Department of Cardiology Copenhagen University Hospital - Bispebjerg and Frederiksberg Copenhagen Denmark.
Department of Cardiology Copenhagen University Hospital - Herlev and Gentofte Copenhagen Denmark.
J Am Heart Assoc. 2022 Sep 20;11(18):e027031. doi: 10.1161/JAHA.122.027031. Epub 2022 Sep 8.
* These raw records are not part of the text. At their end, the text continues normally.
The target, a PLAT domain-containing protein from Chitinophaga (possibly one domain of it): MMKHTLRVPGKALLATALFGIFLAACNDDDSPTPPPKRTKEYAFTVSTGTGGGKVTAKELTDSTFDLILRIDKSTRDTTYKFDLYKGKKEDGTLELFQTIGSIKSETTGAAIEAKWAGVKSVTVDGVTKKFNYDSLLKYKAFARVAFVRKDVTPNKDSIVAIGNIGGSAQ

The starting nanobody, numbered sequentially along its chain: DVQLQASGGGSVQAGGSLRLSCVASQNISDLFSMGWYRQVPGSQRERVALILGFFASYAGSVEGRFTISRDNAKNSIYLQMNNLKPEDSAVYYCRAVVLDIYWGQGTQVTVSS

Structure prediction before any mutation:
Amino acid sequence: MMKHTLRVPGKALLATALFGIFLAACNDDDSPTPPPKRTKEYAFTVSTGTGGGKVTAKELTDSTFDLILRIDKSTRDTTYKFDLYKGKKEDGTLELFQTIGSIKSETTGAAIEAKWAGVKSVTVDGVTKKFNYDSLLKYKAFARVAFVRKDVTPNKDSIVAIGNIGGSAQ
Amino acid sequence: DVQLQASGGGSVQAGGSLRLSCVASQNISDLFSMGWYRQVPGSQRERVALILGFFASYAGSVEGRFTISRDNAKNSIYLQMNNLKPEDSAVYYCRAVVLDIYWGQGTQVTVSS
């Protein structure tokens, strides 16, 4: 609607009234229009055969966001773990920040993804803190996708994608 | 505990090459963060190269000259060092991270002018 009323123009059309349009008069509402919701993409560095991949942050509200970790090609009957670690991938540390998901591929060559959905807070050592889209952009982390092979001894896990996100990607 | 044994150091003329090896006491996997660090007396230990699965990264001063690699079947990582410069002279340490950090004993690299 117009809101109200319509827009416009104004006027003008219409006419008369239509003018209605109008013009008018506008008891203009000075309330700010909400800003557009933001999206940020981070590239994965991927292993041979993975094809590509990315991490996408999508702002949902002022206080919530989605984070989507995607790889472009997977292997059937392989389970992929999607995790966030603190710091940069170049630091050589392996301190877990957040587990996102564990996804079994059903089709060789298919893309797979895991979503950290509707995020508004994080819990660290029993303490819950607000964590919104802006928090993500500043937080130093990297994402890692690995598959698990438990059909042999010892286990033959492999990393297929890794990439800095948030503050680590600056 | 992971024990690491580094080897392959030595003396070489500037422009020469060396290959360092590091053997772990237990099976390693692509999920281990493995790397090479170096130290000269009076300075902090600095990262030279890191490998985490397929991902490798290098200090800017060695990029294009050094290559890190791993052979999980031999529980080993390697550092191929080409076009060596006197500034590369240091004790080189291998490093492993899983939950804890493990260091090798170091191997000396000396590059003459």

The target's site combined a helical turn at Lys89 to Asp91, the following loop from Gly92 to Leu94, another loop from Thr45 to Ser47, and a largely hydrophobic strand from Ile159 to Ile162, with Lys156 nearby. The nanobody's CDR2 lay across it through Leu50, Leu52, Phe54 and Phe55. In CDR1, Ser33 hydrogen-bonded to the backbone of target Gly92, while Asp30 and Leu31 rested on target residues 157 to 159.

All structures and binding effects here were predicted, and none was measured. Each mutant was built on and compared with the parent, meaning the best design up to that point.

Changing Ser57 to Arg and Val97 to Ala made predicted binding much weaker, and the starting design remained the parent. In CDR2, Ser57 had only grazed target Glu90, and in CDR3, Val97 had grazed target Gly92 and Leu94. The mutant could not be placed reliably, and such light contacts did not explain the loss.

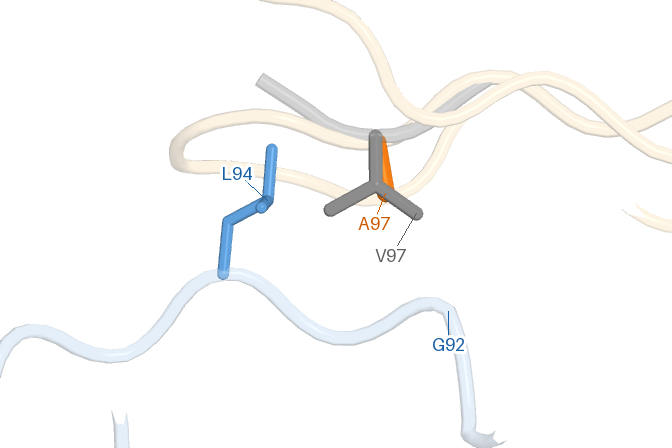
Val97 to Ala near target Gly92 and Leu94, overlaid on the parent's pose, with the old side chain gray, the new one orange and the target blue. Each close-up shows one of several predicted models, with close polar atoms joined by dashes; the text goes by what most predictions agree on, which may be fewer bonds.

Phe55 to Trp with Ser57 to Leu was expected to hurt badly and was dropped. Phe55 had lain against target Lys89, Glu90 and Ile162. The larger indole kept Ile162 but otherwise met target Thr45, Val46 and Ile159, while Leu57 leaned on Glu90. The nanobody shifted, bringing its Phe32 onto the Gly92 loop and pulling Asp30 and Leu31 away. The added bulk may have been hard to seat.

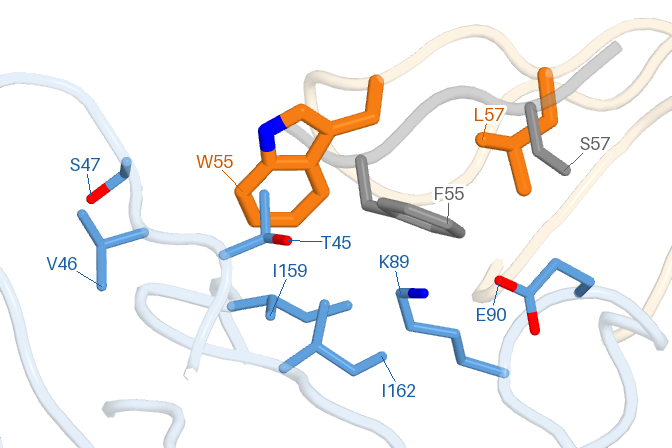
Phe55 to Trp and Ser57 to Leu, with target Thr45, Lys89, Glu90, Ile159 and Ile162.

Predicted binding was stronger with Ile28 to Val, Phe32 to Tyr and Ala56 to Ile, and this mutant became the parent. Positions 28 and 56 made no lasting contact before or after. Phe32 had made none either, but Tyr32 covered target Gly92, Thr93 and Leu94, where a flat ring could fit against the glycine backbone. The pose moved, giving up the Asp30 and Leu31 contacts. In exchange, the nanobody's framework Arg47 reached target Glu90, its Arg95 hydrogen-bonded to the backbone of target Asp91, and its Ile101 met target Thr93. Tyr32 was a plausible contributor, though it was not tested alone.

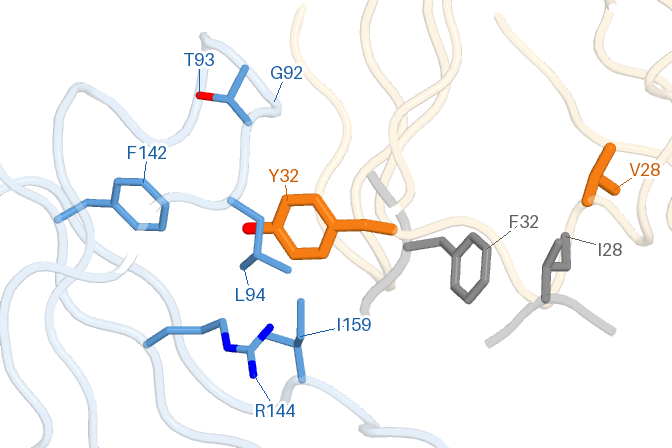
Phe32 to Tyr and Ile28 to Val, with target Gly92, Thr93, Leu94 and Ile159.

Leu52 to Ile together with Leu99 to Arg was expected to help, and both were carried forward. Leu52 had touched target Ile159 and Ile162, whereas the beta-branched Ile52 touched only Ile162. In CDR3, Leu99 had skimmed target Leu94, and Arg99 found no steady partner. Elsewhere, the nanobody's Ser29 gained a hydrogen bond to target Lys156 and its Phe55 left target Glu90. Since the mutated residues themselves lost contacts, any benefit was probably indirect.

Background Left atrial (LA) volumes and emptying fraction in the general population may address structural and functional aspects of atrial cardiomyopathy associated with long-term risk of ischemic stroke in the absence of atrial fibrillation or prior stroke. We investigated the association between LA volumes and function and ischemic stroke. Methods and Results In a community-based cohort, we measured LA minimal volume, LA maximal volume, and LA emptying fraction by transthoracic echocardiography. The primary end point was ischemic stroke. Participants with known atrial fibrillation or prior ischemic stroke were excluded, which resulted in 1866 participants. The mean age was 58±16 years, and 57% were women. During a median follow-up of 16.5 years (interquartile range: 11.4-16.8 years), 176 (9.4%) ischemic strokes occurred. In multivariable cause-specific regression models and competing risk models with death as a competing risk, LA emptying fraction was associated with ischemic stroke (hazard ratio [HR], 1.14 per 10% decrease [95% CI, 1.02-1.28]) and (subdistribution HR, 1.14 [95% CI, 1.01-1.29]). This association remained when adjusting for participants who developed atrial fibrillation during follow-up (HR, 1.12 per 10% decrease [95% CI, 1.00-1.26]). Indexed LA volumes were not associated with ischemic stroke in the same models. LA emptying fraction and indexed LA volumes were not associated with all-cause mortality. Conclusions Lower LA emptying fraction measured by transthoracic echocardiography was associated with future ischemic stroke independently of incident atrial fibrillation. Registration URL: https://www.clinicaltrials.gov; Unique identifier: NCT02993172.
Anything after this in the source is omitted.